The unsatisfactory outcomes often encountered in the treatment of non-small cell lung cancers can be attributed to multiple drug resistance, tumour metastases, and tumour recrudescence. Recently, these features are suggested to be modulated by cancer stem cells (CSC) which is a subpopulation of tumour cells with special phenotypic characteristics such as enhanced survival, resistance to toxicity, cell invasion and migration, as well as maintenance of low intracellular levels of reactive oxygen species (ROS). Targeting CSC has been suggested as an essential approach for long-term eradication of tumours.
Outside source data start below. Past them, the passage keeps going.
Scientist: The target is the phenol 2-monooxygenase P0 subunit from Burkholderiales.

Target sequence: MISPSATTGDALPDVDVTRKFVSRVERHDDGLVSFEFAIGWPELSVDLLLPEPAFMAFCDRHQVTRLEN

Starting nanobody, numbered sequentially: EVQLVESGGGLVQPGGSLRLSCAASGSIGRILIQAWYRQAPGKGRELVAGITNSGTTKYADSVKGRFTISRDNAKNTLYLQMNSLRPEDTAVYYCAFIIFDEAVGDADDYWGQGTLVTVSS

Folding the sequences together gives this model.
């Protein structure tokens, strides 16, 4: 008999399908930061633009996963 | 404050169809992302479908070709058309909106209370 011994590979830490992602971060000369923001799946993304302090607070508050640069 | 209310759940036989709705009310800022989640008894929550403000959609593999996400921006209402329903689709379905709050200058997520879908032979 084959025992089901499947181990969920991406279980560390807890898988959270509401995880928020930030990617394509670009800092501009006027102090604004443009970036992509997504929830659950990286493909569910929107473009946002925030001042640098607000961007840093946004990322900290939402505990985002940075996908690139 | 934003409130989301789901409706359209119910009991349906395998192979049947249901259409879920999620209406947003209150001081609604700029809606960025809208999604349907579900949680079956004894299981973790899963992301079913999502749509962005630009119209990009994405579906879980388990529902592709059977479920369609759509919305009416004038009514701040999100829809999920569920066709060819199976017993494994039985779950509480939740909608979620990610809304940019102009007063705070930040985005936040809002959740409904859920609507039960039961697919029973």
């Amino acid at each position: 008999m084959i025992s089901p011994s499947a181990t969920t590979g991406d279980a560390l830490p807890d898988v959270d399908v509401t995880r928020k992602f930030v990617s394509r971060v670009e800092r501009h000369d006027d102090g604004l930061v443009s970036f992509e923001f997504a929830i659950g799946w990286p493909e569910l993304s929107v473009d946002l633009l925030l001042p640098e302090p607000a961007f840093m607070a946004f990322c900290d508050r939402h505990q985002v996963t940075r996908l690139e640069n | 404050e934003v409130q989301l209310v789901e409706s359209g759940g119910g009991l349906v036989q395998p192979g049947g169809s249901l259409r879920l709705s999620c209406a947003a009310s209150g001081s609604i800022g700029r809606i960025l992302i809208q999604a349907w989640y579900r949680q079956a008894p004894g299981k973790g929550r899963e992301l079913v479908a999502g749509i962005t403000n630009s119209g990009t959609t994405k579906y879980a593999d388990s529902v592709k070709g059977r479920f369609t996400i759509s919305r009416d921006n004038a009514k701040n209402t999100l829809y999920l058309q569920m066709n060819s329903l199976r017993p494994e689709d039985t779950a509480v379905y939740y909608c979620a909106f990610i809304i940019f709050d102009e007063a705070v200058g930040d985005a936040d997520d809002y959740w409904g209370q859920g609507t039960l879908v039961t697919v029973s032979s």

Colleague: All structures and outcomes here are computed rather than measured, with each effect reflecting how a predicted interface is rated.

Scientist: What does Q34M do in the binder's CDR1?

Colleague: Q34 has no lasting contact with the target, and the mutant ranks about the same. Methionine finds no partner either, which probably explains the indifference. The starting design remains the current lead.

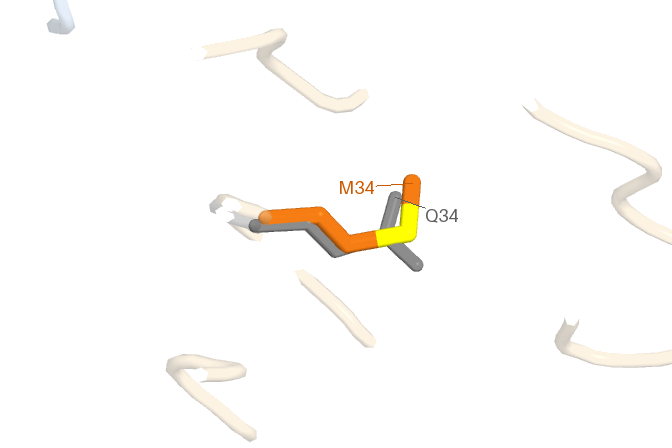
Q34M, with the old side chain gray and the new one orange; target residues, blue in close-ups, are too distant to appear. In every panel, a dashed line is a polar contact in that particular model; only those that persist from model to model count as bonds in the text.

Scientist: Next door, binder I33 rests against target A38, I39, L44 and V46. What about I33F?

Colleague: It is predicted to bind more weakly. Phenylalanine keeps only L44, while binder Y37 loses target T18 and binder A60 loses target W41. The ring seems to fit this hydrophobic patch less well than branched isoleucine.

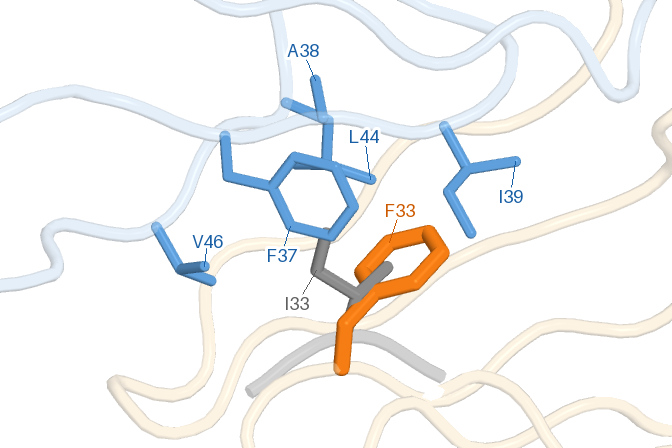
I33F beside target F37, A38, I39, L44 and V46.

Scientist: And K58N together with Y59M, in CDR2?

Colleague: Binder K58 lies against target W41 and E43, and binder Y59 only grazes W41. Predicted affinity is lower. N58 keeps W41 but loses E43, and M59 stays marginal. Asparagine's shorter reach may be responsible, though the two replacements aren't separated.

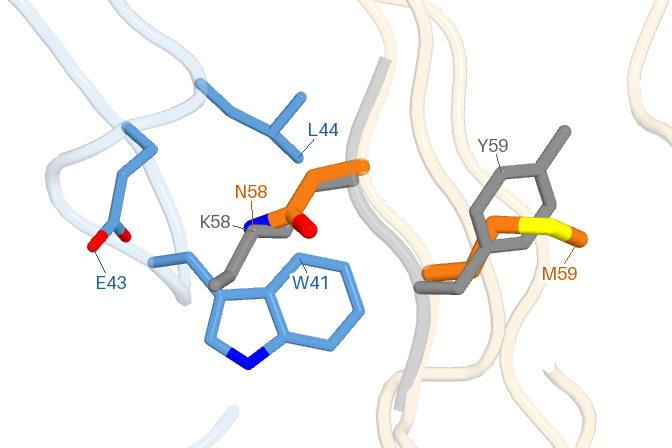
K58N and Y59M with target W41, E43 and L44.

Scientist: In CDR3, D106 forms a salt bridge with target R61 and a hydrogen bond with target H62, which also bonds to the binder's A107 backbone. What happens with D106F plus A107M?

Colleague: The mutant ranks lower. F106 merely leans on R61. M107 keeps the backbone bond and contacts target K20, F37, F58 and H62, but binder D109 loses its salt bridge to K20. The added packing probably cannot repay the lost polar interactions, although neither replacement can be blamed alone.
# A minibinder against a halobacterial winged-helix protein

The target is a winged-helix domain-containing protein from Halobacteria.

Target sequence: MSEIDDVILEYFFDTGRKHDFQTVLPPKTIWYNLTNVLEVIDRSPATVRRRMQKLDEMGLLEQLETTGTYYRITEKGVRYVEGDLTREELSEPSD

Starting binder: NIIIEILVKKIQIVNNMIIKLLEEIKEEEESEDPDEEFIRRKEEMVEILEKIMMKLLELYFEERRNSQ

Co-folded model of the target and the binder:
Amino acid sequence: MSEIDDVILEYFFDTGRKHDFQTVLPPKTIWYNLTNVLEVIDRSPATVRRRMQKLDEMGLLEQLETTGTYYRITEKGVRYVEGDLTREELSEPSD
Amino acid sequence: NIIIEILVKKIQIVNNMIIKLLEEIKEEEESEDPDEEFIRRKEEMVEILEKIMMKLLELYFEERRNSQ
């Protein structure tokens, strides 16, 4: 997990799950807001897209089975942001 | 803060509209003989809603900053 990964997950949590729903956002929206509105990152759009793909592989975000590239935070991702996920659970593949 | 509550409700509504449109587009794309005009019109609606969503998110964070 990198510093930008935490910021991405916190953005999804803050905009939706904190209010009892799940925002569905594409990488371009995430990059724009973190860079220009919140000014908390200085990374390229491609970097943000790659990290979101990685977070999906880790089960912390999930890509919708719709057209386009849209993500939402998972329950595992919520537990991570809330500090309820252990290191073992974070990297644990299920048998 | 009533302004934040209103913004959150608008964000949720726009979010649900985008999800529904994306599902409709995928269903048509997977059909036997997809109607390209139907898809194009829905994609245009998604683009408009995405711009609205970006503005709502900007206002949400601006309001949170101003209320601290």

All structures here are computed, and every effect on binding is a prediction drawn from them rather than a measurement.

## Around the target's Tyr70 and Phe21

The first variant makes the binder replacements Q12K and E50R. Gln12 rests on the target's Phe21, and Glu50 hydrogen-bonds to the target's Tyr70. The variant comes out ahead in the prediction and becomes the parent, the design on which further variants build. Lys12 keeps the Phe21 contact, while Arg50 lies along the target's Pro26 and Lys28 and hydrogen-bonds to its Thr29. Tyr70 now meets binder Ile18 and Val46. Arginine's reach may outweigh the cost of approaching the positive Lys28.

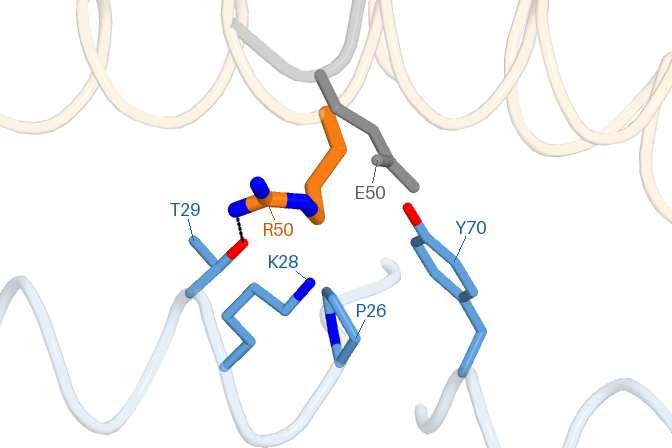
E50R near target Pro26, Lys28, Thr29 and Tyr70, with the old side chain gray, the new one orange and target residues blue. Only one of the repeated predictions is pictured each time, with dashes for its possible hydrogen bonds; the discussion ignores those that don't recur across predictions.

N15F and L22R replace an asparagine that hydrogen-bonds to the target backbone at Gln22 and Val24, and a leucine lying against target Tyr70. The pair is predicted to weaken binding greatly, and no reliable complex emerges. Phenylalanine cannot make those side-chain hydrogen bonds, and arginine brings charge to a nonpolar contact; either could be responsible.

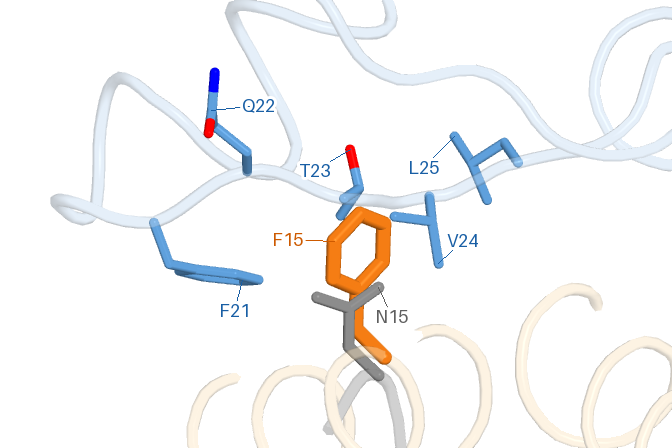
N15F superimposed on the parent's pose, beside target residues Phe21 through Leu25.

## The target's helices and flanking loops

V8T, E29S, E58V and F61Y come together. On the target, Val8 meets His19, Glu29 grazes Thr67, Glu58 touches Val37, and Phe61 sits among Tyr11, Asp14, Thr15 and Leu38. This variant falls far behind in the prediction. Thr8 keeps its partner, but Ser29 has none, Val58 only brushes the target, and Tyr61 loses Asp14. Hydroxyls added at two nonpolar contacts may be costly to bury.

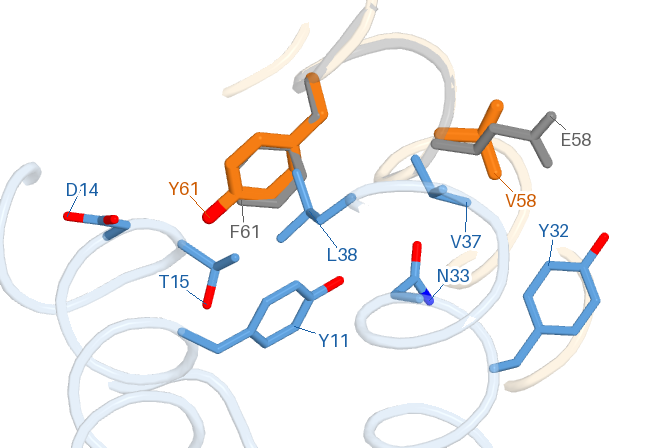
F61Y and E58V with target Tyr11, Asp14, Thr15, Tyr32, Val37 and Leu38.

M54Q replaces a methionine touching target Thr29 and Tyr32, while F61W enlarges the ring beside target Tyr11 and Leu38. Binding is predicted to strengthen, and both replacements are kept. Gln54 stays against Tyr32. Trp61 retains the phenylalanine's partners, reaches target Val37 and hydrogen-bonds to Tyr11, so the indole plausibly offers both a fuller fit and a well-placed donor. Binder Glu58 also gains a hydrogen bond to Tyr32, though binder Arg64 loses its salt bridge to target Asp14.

Previous data have demonstrated Ca2+and calmodulin-dependent protein kinase Ⅱα (CaMKⅡα) could regulate CSC, and CSC isolated from NSCLC cell lines using well recognized surface markers contained lower levels of ROS. Accordingly, this study hypothesizes CaMKⅡα could play a role in the control of ROS levels through regulation of REDOX enzymes. To investigate this possibility, the effects of CaMKⅡα on the expression of the master ROS regulator nuclear factor erythroid-2-related factor 2 (NFR2) and its downstream targets were examined using in vitro models. Results from western blot analysis showed a higher level of activated, nuclear NRF2in cells over-expressing CaMKⅡα than that in control cells. Furthermore, amongst five NRF2 downstream targets, glutathione S-transferase P1 (GSTP1) showed the most consistent change in mRNA expression upon CaMKⅡα manipulation by pharmacologic or genetic approaches. In the literature, GSTP1 has not been shown to affect CSC properties. Thus, the in vitro analysis of self-renewal ability was studied in NSCLC cells with transient GSTP1 knockdown, which led to reduced cell sphere and colony formation, respectively. Together, the data showed maintenance of low intracellular ROS levels by regulation of NRF2/GSTP1 expression is a potential mechanism through which CaMKⅡα modulates CSC self-renewal capacity. The anti-oxidant action of CaMKⅡα/NRF2/GSTP1 pathway might be a novel treatment for NSCLC. Further studies using stable genetic manipulation of GSTP1 and in vivo models would provide further support for this hypothesis.